▶ Your objective
Two lines in the data below mark the range: the one with "## Design 1" and the one with "Prediction: Binding is". Return both, along with every line between them, exactly.
>>>>>
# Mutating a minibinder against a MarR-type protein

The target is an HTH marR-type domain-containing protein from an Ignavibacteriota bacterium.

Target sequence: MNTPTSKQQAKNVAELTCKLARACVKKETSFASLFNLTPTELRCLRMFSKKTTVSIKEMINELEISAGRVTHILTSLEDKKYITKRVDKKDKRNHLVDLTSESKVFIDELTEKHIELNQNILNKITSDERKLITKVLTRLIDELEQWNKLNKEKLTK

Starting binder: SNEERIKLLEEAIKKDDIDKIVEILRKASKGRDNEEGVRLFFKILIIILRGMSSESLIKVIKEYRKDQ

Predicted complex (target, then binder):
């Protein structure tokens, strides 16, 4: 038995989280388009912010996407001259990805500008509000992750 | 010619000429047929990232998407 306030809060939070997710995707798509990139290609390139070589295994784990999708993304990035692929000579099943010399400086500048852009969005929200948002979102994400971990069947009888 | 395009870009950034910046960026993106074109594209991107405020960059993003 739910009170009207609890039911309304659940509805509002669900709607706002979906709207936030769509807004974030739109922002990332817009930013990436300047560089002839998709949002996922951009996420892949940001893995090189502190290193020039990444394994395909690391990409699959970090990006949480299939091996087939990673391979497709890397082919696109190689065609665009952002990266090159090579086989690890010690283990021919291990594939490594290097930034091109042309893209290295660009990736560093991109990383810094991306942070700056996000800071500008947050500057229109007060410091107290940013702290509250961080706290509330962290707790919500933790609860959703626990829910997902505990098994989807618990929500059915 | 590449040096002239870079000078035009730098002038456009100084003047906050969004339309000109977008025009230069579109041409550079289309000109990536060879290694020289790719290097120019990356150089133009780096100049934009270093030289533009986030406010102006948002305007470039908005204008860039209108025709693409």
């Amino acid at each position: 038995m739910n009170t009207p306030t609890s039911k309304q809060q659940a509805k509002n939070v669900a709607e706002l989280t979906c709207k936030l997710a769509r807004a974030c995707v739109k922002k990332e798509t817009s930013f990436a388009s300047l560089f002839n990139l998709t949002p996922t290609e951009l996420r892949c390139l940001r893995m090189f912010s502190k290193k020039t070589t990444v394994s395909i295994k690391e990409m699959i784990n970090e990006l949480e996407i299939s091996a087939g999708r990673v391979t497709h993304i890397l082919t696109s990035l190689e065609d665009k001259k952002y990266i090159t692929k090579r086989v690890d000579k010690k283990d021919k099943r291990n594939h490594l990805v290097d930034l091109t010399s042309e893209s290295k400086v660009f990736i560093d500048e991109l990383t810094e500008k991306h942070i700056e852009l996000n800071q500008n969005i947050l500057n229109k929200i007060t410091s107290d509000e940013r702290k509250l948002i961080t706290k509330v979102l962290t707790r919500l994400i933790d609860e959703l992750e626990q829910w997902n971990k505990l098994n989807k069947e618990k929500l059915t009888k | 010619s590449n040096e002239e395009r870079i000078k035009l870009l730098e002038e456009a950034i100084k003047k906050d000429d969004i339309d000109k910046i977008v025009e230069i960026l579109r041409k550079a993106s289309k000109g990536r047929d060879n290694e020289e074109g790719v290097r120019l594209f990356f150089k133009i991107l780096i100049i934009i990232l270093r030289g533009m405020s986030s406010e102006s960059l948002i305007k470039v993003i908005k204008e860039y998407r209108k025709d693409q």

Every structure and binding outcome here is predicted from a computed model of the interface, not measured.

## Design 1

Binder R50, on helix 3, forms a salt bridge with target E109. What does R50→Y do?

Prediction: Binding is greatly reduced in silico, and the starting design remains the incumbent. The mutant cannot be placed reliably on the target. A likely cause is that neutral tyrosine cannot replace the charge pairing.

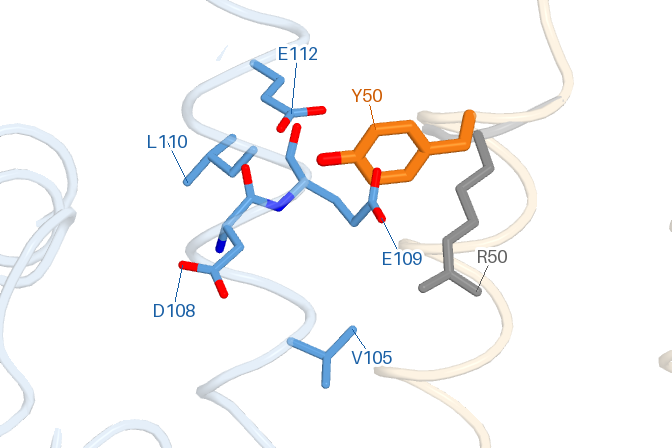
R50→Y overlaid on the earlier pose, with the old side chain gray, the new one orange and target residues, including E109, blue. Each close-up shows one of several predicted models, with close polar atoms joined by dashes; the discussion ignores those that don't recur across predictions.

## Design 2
<<<<<
>>>>>
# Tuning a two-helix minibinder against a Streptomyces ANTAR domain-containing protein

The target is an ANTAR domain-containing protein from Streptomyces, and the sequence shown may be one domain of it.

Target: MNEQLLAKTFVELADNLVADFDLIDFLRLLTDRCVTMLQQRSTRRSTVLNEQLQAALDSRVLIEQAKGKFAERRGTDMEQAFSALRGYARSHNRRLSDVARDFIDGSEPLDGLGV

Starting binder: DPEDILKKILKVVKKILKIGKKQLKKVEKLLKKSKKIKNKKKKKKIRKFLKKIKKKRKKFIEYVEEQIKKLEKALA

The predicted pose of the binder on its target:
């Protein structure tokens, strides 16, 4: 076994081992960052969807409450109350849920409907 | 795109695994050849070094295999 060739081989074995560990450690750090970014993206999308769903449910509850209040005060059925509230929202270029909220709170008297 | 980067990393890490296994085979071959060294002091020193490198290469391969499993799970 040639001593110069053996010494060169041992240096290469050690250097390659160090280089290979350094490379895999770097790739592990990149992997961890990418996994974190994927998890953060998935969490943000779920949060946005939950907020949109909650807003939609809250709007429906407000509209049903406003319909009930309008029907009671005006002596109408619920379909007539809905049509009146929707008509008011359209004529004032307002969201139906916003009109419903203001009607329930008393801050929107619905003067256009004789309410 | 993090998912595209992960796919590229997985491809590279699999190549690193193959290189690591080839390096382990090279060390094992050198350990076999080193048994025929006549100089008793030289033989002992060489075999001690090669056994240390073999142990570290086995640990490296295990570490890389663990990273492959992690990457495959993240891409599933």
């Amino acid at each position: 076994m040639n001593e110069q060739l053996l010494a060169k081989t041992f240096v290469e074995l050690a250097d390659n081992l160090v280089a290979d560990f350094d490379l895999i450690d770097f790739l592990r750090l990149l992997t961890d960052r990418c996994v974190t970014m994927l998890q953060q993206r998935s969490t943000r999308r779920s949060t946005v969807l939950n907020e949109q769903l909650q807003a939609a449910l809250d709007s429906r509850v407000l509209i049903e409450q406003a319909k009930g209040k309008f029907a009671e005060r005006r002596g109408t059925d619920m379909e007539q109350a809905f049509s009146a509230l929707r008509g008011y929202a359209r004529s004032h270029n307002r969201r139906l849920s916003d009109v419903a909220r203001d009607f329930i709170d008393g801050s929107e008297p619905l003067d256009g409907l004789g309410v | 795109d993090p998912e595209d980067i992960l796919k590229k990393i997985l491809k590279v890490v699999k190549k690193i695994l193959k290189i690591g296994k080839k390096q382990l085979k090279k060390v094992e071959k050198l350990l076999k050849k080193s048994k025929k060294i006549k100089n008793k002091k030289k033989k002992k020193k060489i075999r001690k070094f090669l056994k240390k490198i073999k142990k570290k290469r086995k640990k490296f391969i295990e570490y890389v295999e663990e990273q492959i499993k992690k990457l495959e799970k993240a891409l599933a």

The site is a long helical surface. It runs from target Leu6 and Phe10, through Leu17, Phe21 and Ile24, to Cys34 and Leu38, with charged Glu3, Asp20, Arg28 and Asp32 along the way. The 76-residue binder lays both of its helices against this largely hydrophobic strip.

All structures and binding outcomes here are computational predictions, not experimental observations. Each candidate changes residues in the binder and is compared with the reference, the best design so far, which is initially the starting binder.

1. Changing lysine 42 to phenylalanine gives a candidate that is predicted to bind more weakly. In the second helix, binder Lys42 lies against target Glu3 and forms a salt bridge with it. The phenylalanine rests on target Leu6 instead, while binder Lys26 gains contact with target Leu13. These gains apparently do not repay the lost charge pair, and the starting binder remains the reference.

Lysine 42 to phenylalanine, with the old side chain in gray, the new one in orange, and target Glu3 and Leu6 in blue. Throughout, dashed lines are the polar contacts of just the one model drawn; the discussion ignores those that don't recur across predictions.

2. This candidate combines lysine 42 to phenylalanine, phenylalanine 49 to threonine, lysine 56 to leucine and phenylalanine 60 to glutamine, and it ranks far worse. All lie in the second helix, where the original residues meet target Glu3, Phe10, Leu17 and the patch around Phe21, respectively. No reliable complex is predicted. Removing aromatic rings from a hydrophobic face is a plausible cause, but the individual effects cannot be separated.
<<<<<
>>>>>
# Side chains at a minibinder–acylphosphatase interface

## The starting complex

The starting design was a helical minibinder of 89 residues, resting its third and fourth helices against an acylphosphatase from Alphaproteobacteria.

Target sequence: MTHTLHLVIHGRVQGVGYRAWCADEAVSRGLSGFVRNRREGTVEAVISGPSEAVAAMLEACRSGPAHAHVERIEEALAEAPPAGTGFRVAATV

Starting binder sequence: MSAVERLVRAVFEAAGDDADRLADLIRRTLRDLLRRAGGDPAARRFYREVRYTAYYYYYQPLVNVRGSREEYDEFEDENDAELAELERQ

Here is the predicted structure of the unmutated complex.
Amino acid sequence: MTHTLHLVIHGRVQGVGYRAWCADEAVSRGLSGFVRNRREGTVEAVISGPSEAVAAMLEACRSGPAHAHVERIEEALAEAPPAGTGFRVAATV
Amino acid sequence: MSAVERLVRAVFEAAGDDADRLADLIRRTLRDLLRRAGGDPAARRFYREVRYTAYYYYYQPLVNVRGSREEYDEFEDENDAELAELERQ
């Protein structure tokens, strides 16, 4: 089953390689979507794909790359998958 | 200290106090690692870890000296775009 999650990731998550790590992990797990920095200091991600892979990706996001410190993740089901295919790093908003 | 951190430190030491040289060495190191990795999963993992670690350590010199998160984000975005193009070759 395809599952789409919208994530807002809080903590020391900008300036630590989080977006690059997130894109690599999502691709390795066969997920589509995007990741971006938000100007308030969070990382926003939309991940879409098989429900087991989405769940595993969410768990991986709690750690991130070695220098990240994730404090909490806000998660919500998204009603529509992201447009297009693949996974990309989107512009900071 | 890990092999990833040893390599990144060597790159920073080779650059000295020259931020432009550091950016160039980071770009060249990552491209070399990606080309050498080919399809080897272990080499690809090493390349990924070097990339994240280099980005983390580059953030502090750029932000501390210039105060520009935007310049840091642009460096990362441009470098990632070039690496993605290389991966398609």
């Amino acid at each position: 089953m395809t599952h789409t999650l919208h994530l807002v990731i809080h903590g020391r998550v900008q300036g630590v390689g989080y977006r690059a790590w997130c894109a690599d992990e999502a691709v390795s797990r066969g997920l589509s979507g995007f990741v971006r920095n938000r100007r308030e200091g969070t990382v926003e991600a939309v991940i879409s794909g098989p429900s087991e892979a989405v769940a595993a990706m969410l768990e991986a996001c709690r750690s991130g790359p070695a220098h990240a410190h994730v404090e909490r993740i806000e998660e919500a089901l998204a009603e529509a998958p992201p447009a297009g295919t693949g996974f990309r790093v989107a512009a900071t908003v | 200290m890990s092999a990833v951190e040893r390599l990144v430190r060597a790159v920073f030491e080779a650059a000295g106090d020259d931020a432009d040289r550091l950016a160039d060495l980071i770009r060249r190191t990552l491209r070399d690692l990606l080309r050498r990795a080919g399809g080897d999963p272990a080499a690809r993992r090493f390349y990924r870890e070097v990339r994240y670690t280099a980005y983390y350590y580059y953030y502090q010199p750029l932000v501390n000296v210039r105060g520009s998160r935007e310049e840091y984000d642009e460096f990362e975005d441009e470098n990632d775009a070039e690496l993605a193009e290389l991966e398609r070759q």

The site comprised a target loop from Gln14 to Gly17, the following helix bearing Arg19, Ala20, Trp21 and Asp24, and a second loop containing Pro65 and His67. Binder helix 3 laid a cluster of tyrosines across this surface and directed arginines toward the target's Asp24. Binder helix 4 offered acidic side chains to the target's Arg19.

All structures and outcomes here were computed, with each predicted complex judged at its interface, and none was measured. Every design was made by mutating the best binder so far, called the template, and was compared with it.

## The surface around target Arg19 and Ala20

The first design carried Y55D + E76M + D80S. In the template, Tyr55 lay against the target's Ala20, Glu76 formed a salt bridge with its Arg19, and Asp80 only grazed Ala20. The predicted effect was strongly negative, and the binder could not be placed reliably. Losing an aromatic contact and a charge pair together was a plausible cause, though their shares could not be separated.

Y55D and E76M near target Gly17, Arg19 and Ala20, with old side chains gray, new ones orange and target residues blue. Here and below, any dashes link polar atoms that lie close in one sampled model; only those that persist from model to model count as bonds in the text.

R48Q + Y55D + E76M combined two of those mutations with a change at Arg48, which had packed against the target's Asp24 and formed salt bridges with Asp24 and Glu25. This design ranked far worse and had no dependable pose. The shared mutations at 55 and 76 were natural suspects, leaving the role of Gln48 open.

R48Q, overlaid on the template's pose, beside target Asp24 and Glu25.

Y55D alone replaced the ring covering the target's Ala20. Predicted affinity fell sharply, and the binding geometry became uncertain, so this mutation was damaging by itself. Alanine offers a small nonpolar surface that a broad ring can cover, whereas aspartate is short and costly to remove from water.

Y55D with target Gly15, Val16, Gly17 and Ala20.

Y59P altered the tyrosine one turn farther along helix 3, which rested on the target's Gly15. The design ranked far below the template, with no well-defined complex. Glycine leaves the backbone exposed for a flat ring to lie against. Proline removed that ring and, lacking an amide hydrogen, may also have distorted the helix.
<<<<<
▶ Solution for this problem
## Design 1

Binder R50, on helix 3, forms a salt bridge with target E109. What does R50→Y do?

Prediction: Binding is greatly reduced in silico, and the starting design remains the incumbent. The mutant cannot be placed reliably on the target. A likely cause is that neutral tyrosine cannot replace the charge pairing.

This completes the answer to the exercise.